我依稀认出这人竟是之前课上与温应平起冲突的峰宇。
听有人来,峰宇抬头看了我与岛皿一眼,因在这晒了半天,干燥发白的嘴唇微微蠕动,似有话要说。
岛皿盯着他,“都这样了,还有什么放不下的?走吧,后事不必忧心”
“谢…谢…”他艰难地从嘴里吐出这两字后,头耷拉下,再不动弹,像是没了气息。
岛皿叹了叹,正有两位奴仆迎面向这走来,见到他,叩拜在地。
他吩咐道,“你们两人将他好好葬了”
那两人惊惧地看了看血肉模糊的峰宇,又瞧了瞧冷着脸的岛皿,战战兢兢地叩首答道:“非我等不遵从岛堂主的指令,而是这人是教主处置的,而且教主已经明确说过,即便死了也要放他在这暴晒三天,以儆效尤”

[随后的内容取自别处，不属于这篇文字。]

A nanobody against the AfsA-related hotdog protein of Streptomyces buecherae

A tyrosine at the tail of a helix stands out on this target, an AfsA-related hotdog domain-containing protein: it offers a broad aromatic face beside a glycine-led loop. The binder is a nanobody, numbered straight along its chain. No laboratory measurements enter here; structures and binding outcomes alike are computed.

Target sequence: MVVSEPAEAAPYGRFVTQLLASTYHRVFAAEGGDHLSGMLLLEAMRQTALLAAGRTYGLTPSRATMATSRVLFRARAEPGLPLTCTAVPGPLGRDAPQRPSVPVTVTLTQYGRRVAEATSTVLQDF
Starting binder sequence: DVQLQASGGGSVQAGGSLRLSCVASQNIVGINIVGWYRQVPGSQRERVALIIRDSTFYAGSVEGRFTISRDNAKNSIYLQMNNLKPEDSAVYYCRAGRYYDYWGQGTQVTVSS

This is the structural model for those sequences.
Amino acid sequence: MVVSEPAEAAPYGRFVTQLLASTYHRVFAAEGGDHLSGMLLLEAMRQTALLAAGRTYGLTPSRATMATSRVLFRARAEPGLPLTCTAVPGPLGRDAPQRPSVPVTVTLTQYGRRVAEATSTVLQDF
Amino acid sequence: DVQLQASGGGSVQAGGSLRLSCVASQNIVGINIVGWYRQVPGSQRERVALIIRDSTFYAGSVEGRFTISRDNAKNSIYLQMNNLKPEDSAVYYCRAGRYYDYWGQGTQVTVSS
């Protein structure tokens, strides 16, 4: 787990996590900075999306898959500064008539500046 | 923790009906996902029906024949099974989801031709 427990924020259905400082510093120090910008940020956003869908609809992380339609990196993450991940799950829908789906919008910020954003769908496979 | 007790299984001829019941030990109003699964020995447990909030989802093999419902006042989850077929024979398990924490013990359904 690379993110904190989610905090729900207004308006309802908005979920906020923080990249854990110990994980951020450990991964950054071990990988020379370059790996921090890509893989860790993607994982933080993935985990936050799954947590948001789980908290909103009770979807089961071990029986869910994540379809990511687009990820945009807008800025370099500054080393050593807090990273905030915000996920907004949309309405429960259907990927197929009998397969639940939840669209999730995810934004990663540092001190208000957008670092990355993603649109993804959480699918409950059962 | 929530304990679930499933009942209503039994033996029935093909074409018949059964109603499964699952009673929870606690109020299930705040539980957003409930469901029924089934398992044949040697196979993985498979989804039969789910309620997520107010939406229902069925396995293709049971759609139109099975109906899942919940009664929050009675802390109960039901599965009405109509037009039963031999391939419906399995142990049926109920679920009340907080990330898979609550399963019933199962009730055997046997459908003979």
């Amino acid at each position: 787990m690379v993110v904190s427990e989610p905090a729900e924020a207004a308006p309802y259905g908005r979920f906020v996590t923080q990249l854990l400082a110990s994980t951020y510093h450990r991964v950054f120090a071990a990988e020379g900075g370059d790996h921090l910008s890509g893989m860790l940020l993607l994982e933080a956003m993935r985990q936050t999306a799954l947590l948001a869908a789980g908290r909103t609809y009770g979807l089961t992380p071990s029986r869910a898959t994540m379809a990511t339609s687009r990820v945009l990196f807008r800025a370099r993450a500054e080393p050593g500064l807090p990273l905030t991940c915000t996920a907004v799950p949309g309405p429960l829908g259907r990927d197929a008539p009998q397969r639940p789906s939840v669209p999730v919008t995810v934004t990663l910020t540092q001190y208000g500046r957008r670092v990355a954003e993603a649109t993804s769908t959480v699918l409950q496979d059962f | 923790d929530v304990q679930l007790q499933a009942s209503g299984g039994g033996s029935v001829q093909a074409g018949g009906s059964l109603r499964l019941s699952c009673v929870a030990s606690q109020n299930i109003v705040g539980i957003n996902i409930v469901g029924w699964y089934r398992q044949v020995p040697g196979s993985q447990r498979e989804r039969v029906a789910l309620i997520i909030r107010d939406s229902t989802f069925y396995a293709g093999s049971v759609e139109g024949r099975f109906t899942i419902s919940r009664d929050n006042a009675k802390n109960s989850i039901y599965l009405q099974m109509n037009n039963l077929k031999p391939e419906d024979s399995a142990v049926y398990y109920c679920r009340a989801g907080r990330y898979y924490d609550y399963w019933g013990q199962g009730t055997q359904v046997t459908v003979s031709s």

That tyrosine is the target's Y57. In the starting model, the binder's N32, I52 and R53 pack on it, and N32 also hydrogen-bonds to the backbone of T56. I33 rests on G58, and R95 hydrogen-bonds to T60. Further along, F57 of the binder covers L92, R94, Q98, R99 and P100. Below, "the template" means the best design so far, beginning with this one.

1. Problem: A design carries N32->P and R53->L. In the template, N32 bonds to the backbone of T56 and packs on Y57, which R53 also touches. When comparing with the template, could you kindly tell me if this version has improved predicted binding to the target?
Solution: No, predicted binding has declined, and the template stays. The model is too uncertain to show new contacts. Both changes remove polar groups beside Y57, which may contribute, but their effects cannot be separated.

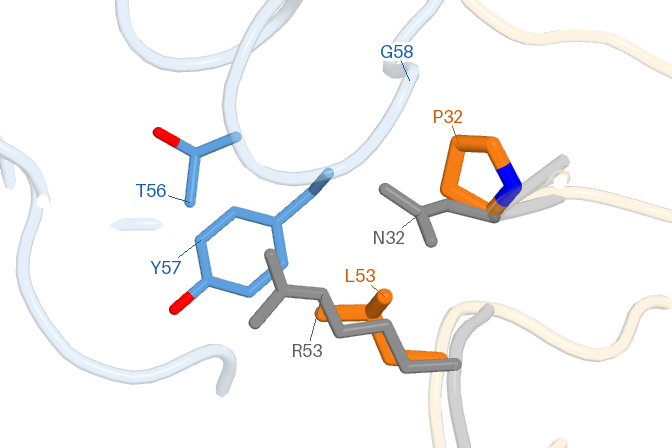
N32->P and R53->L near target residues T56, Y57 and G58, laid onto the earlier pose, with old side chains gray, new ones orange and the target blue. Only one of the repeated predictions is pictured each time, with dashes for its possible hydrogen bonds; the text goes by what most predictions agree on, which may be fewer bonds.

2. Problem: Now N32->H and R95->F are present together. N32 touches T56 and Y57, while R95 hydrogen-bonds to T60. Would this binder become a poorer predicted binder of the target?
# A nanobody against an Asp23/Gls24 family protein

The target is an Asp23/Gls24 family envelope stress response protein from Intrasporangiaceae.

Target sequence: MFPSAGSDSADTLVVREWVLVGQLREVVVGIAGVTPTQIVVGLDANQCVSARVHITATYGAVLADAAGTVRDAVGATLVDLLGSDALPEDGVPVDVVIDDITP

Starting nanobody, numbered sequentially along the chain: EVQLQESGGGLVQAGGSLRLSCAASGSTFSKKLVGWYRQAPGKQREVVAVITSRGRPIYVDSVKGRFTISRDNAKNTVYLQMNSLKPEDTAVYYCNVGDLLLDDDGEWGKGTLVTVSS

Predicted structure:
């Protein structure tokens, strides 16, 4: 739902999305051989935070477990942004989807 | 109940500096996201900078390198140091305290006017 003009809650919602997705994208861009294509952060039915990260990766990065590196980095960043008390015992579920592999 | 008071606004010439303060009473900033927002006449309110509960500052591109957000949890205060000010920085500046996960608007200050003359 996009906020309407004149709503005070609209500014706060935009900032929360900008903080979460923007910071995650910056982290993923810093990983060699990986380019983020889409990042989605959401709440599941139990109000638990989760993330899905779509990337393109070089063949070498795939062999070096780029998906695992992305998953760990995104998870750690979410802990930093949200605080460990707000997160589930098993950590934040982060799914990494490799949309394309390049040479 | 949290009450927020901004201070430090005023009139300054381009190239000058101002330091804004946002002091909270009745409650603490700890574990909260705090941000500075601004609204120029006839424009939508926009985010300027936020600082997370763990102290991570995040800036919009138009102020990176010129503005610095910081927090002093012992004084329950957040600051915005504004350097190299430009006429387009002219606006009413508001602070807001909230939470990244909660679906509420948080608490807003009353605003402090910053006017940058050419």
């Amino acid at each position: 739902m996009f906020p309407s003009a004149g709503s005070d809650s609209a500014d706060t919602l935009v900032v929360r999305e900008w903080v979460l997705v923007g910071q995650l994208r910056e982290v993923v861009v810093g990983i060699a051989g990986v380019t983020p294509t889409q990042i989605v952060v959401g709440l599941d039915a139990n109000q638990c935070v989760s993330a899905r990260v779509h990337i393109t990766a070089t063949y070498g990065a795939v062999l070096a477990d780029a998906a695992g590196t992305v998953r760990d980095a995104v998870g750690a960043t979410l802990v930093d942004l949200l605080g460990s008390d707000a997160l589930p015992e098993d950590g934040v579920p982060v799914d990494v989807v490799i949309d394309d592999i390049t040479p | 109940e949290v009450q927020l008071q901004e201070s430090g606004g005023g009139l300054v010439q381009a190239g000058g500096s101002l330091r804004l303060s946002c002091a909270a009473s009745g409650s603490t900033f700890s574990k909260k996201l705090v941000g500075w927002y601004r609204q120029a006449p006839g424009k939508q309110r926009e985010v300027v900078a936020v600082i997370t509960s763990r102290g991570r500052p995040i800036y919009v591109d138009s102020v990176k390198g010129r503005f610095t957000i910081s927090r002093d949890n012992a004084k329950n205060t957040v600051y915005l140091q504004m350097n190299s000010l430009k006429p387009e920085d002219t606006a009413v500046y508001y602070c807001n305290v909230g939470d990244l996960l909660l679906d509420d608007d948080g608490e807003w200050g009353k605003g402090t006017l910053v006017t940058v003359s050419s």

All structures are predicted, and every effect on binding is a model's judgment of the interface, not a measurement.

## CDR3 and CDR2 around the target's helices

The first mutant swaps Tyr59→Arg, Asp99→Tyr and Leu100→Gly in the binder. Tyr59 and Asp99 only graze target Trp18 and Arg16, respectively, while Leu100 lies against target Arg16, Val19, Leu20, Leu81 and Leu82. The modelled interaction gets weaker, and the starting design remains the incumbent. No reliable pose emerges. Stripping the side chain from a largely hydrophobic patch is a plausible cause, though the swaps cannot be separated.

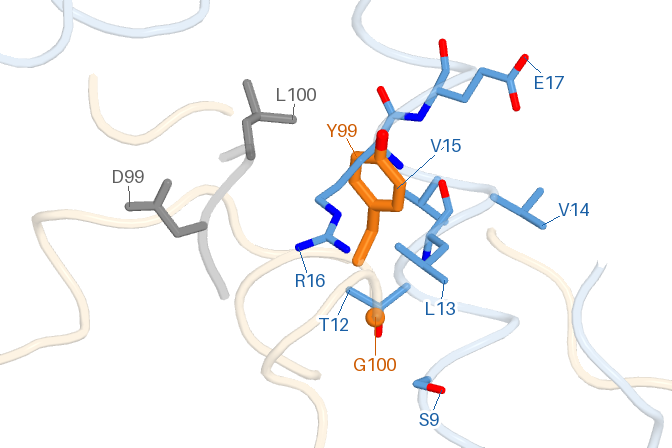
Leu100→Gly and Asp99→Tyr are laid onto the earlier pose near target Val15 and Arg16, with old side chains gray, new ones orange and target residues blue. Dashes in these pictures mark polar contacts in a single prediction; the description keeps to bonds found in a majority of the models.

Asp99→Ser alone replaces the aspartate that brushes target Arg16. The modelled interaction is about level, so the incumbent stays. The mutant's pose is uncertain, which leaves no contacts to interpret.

岛皿蹲下,与他们平视,这几人见着近在咫尺的岛皿,早吓得连连叩头,哪敢再与他对视。
“我既然吩咐你们就不必怕,教主那里自然有我去解释,不会累及你们的,倒是你们若是敢违逆我…”他抬手拍着其中一人的肩膀。
看似轻轻一拍,实则他也是用了巧劲,那人脸庞由红变青,喘气连连…
“是是是…岛堂主的吩咐我们一定办到…”另一人见着同伴如此难受,为保命,急忙叩头应道。
岛皿这才松了手,带着我大笑着向前走去。